直観的な操作が多いので、大半のゲームは子どもたちでもすぐに理解できるものだが、部分的にはわからないものもあったようだ。が、漢字は大人が読んであげればよいので、困りはしない。俺がいれば。

子どもたちは、俺の予想以上に盛り上がって、キャーキャーいいながら遊んでいるが、その要因は画面に自分たちが表示されることが多いに関係しているようだ。また、この画面内に自分が表示されることの効果は、演出にとどまらない。画面に対して自分の大きさ、腕の長さなどが瞬時にわかるので、体感的なゲームプレイのベースにあるべき空間認識を容易にしている。やはり大画面テレビの方が向いていそうだ。

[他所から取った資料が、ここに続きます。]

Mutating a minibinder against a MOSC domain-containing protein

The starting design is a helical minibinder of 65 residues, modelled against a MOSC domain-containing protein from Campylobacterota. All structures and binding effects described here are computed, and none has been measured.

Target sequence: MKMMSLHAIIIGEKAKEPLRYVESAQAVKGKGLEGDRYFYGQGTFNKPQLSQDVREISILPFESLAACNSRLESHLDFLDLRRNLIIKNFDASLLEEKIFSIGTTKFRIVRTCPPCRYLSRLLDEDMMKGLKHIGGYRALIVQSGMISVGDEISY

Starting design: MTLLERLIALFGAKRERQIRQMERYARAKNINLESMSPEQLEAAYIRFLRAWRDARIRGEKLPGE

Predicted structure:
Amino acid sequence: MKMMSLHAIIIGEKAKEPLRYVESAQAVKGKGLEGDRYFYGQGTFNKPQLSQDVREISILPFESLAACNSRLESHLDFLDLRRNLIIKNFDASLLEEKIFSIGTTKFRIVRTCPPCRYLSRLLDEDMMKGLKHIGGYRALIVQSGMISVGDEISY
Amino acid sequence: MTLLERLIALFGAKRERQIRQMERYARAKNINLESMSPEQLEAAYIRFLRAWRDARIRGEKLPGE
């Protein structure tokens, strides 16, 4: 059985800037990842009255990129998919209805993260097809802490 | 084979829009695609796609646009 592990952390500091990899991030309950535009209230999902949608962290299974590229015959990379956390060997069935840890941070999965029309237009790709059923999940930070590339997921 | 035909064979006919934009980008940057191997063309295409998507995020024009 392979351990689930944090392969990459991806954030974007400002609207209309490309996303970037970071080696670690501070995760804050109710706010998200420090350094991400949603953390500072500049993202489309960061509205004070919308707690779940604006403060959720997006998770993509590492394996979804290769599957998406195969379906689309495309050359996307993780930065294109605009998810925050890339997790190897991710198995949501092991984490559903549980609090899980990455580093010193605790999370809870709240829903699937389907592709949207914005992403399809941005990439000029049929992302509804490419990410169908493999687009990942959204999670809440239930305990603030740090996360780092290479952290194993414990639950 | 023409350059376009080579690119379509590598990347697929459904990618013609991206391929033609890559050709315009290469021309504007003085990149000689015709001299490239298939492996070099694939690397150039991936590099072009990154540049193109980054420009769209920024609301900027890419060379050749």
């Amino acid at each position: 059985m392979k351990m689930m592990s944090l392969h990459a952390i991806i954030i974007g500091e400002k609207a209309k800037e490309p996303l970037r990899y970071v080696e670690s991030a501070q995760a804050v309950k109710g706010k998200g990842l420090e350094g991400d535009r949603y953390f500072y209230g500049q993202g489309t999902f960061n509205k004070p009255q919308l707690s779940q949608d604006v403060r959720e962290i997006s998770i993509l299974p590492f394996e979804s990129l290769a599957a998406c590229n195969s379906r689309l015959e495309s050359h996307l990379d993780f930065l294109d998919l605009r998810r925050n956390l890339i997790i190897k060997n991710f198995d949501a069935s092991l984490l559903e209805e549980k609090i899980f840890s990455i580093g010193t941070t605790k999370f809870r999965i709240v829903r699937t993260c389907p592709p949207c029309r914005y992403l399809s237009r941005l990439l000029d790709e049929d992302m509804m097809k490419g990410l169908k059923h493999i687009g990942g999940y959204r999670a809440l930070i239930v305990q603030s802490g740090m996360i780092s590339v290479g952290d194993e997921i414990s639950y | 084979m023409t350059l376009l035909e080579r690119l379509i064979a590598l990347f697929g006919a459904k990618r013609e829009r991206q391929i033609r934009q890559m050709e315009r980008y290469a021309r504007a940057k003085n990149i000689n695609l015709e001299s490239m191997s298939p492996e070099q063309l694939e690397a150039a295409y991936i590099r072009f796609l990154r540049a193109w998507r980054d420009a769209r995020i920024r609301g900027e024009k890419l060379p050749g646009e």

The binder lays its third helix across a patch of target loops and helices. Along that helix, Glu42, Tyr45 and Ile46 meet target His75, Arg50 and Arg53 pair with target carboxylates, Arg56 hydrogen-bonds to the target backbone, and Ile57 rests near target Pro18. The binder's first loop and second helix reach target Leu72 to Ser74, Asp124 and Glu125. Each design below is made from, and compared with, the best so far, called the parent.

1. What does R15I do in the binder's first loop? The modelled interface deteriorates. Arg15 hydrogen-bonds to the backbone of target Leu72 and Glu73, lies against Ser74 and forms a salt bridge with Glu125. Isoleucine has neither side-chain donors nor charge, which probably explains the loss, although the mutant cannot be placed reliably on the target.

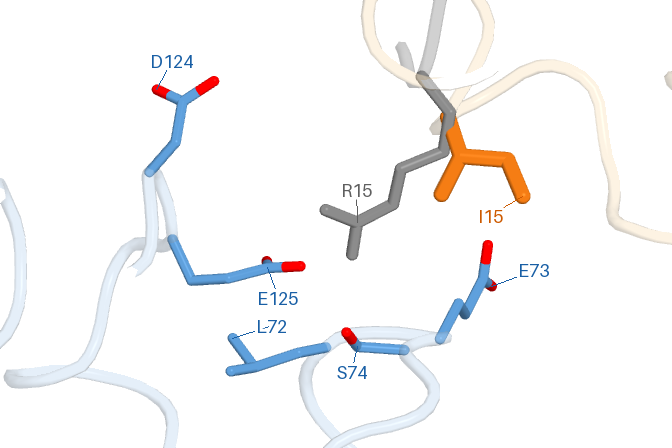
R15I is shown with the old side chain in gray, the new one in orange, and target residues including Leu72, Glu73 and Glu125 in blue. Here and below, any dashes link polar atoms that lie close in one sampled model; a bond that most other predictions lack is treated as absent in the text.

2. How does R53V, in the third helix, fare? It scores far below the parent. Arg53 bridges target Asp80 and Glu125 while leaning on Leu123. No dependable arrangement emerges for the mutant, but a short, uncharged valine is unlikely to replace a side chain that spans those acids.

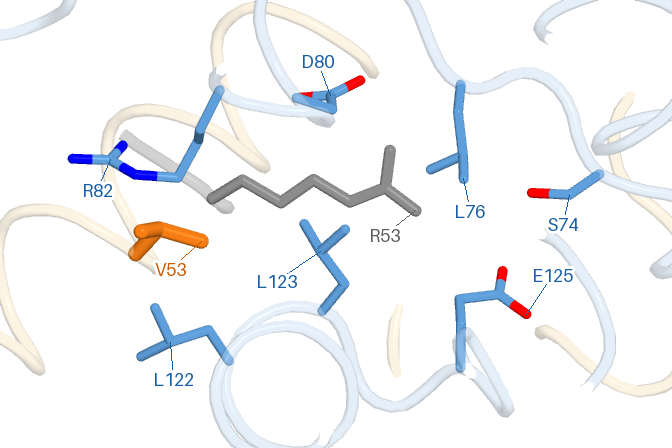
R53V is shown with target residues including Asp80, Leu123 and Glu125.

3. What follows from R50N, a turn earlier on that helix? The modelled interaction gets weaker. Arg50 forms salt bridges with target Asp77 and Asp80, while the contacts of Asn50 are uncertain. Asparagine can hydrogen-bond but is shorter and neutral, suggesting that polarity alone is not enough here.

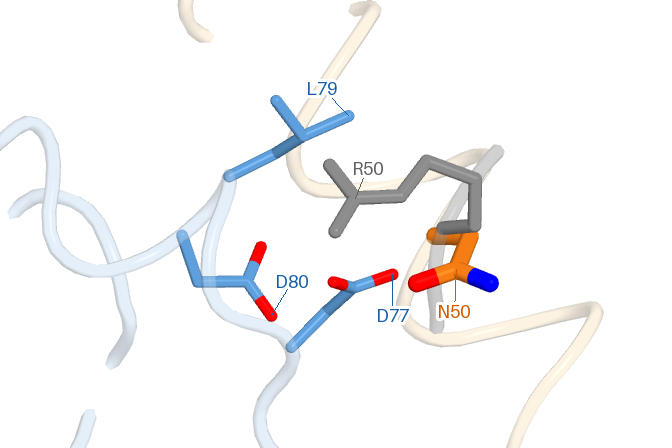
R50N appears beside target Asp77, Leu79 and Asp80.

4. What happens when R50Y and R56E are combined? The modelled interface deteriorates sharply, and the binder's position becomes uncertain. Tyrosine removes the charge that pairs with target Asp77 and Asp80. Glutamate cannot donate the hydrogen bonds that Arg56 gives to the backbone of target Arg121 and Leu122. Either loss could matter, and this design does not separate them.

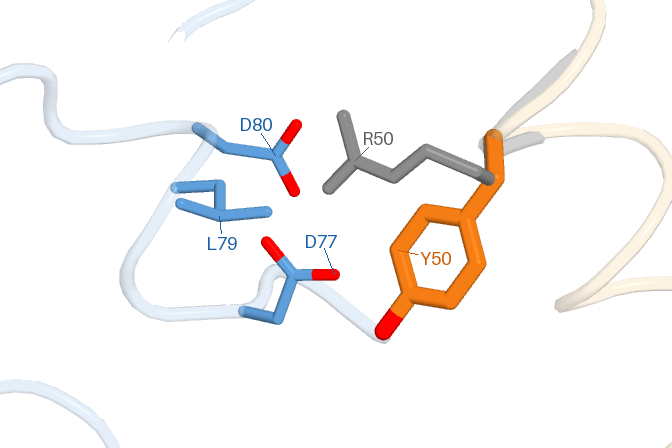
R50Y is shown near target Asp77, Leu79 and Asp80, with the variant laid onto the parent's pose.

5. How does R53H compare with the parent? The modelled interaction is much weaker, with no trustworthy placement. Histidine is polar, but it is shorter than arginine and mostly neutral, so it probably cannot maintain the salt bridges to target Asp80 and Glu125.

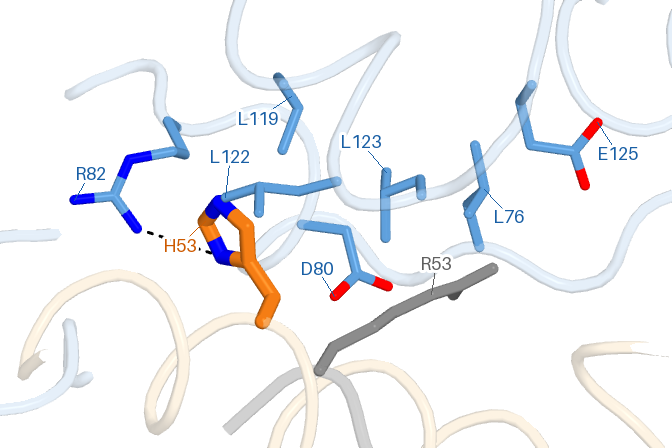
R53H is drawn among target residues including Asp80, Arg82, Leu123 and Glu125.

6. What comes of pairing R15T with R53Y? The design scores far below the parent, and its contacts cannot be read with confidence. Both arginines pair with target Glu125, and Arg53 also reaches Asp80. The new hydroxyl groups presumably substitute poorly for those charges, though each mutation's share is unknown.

個人的には、ハエをばしばし叩く“ハエたたき”(ハエの登場の仕方が『ギャラガ』っぽい!)と、画面の指定された形に絵の具を塗るとそれが絵になって動く“ペイント”(PS Move同発の『Beat Sketch!』っぽい)がおもしろかった。あと、画面に手前に向かって行進してくるロボットの体に表示されたモニターに位置を合わせて、電気ショック攻撃を与えて行進を阻止する“ロボットパレード”は、ロボットの体に表示されたモニター内の映像が逆さまになっていたり、回転していたりして、ちょっと意地悪なところがよかった。それと、テンポよくモグラ叩きやワニの歯磨きなどを順番にこなしていくゲームも楽しかった。

ただ、ミニゲームの種類は、正直なところやや少なく感じた。もちろん、それぞれのゲーム性がかぶらないよう絞り込んだミニゲームだけを収録しているという意図もよくわかるし、ランダムでミニゲームが出てきて遊ぶ場合、あまりに多いところから出てくるといちいちルールを覚えなくてはならない、というリスクを軽減したのでは、という想像はつく。もっとも、1日、2日で飽きることはないだろうが、何度もやっていると飽きてしまう可能性はある。

ちなみに、ウチの息子たちのお気に入りは、上の子は、ヒヨコすくい、モグラたたき、ワニの歯磨。それとヘアメイクらしい。

結論から言うと、リビングで家族や友人とリクリエーション的に遊ぶにはもってこいのソフトだと思う。ただし、ゲームを極めようとか、ひとりで遊ぶにはあまり適していない。それから、小さい子どもだけで遊ぶのも、漢字等が読めない可能性もあるので、完璧に対応しているとは言えない。が、子どもは勝手に工夫するし、すぐに覚えてしまうので、それほど心配はいらないだろう。

後日談だが、じつは土日に遊んだあと、平日に編集部でひとりで遊んでみたところ、妙に寂しい気持ちになった。大勢で遊んだあとのひとりプレイは、自分の顔を撮ったり、音声入力をしている時点で、「気恥ずかしい」し、テンションが上がらない。

この寂しさは、喧噪の後の静寂というか、まさにパーティーの後、ゲストたちが帰ってしまい、ひとりで片付けをしているかのような寂しさ、だった。が、ある意味で、パーティー後の寂しさまで再現した点が、まさにパーティーゲームなのかもしれない。